What is required: Beneath this line is the data. Output exactly the lines from the line with "Solution: It scores below" to the line with "Problem: What do", both ends included, and nothing more.
☆ ☆ ☆ ☆
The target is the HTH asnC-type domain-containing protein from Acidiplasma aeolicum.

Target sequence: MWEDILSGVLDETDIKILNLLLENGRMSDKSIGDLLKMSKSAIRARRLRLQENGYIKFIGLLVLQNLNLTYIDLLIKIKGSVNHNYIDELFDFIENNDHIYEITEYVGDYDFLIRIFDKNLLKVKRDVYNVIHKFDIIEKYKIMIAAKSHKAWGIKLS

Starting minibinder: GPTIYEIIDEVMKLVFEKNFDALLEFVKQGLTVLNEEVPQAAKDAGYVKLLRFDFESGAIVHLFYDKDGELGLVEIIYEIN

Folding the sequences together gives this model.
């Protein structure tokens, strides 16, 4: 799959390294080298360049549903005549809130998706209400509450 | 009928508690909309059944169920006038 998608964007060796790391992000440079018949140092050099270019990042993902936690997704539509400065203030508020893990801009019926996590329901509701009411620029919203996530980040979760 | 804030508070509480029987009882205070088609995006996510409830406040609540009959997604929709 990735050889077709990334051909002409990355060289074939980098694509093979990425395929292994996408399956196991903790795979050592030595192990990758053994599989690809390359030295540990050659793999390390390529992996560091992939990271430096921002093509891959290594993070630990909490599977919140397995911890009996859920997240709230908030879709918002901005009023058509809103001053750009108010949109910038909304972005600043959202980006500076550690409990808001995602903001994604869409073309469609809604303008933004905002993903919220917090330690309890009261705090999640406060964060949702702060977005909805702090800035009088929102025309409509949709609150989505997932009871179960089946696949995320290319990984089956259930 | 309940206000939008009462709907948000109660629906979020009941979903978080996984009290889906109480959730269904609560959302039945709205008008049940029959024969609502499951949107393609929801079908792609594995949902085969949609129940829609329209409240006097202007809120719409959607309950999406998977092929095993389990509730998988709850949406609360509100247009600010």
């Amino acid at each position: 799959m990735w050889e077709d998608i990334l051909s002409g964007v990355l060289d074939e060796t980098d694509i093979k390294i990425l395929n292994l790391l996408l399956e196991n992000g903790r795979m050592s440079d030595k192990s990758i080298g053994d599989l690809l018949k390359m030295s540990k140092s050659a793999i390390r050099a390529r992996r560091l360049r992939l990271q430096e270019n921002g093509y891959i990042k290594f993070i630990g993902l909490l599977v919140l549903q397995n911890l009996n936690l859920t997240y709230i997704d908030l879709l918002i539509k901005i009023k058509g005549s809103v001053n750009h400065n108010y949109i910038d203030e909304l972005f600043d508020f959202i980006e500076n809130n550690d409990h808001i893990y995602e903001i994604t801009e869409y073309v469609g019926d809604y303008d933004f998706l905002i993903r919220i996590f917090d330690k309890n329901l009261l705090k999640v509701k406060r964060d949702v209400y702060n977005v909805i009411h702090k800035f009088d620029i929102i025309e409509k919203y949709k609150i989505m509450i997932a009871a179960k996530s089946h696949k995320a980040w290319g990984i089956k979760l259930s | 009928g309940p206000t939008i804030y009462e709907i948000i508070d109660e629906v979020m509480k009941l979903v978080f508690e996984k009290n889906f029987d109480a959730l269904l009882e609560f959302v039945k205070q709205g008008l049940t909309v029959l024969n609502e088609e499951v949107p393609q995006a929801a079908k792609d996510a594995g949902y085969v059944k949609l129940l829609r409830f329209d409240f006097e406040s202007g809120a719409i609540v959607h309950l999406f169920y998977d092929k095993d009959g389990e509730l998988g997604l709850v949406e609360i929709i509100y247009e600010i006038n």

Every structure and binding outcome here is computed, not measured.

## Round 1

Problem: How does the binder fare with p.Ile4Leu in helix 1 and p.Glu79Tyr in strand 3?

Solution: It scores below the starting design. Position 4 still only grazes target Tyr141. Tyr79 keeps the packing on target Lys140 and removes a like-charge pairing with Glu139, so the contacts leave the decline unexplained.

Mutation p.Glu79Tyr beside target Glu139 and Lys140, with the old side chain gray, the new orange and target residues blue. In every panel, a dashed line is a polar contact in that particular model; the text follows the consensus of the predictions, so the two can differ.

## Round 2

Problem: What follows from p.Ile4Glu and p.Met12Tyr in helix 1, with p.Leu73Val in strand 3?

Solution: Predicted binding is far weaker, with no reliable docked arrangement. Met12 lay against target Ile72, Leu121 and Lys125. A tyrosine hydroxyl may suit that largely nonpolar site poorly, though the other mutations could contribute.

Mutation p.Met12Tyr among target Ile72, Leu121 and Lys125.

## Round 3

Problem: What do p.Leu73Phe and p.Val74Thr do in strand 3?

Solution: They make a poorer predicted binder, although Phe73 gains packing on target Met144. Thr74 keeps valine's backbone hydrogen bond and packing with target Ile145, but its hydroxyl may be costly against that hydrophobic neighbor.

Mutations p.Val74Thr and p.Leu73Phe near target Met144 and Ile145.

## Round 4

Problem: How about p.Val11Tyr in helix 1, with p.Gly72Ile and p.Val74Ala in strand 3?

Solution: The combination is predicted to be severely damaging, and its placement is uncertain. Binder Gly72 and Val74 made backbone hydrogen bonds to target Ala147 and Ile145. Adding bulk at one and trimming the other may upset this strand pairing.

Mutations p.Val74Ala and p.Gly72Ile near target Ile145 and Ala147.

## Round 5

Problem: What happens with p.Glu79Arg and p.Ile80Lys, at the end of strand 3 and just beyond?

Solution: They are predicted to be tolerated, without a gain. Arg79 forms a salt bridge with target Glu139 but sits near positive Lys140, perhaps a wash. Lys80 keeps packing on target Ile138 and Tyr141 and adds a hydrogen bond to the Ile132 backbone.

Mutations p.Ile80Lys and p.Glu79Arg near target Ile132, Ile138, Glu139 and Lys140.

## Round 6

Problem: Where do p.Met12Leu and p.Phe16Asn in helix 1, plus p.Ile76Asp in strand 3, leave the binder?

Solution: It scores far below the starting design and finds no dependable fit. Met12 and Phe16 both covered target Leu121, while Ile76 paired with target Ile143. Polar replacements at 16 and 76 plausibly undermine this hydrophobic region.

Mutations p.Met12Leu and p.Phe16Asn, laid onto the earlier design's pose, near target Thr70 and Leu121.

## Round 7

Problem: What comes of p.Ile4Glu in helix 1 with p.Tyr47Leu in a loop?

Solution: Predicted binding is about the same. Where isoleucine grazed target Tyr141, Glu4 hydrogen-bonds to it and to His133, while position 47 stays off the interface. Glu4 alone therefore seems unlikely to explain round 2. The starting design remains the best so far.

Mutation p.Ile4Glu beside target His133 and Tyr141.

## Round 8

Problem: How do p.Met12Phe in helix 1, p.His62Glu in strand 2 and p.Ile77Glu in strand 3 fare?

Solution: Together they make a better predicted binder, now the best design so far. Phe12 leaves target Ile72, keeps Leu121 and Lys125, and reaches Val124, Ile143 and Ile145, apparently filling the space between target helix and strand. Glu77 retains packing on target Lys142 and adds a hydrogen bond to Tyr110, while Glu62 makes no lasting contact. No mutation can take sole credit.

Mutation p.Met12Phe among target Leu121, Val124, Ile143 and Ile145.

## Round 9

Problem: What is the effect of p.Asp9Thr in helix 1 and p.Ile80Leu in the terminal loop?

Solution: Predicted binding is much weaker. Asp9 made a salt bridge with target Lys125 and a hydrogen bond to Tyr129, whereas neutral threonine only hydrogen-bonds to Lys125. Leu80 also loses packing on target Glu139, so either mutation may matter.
☆ ☆ ☆ ☆
Output of the task:
Solution: It scores below the starting design. Position 4 still only grazes target Tyr141. Tyr79 keeps the packing on target Lys140 and removes a like-charge pairing with Glu139, so the contacts leave the decline unexplained.

Mutation p.Glu79Tyr beside target Glu139 and Lys140, with the old side chain gray, the new orange and target residues blue. In every panel, a dashed line is a polar contact in that particular model; the text follows the consensus of the predictions, so the two can differ.

## Round 2

Problem: What follows from p.Ile4Glu and p.Met12Tyr in helix 1, with p.Leu73Val in strand 3?

Solution: Predicted binding is far weaker, with no reliable docked arrangement. Met12 lay against target Ile72, Leu121 and Lys125. A tyrosine hydroxyl may suit that largely nonpolar site poorly, though the other mutations could contribute.

Mutation p.Met12Tyr among target Ile72, Leu121 and Lys125.

## Round 3

Problem: What do p.Leu73Phe and p.Val74Thr do in strand 3?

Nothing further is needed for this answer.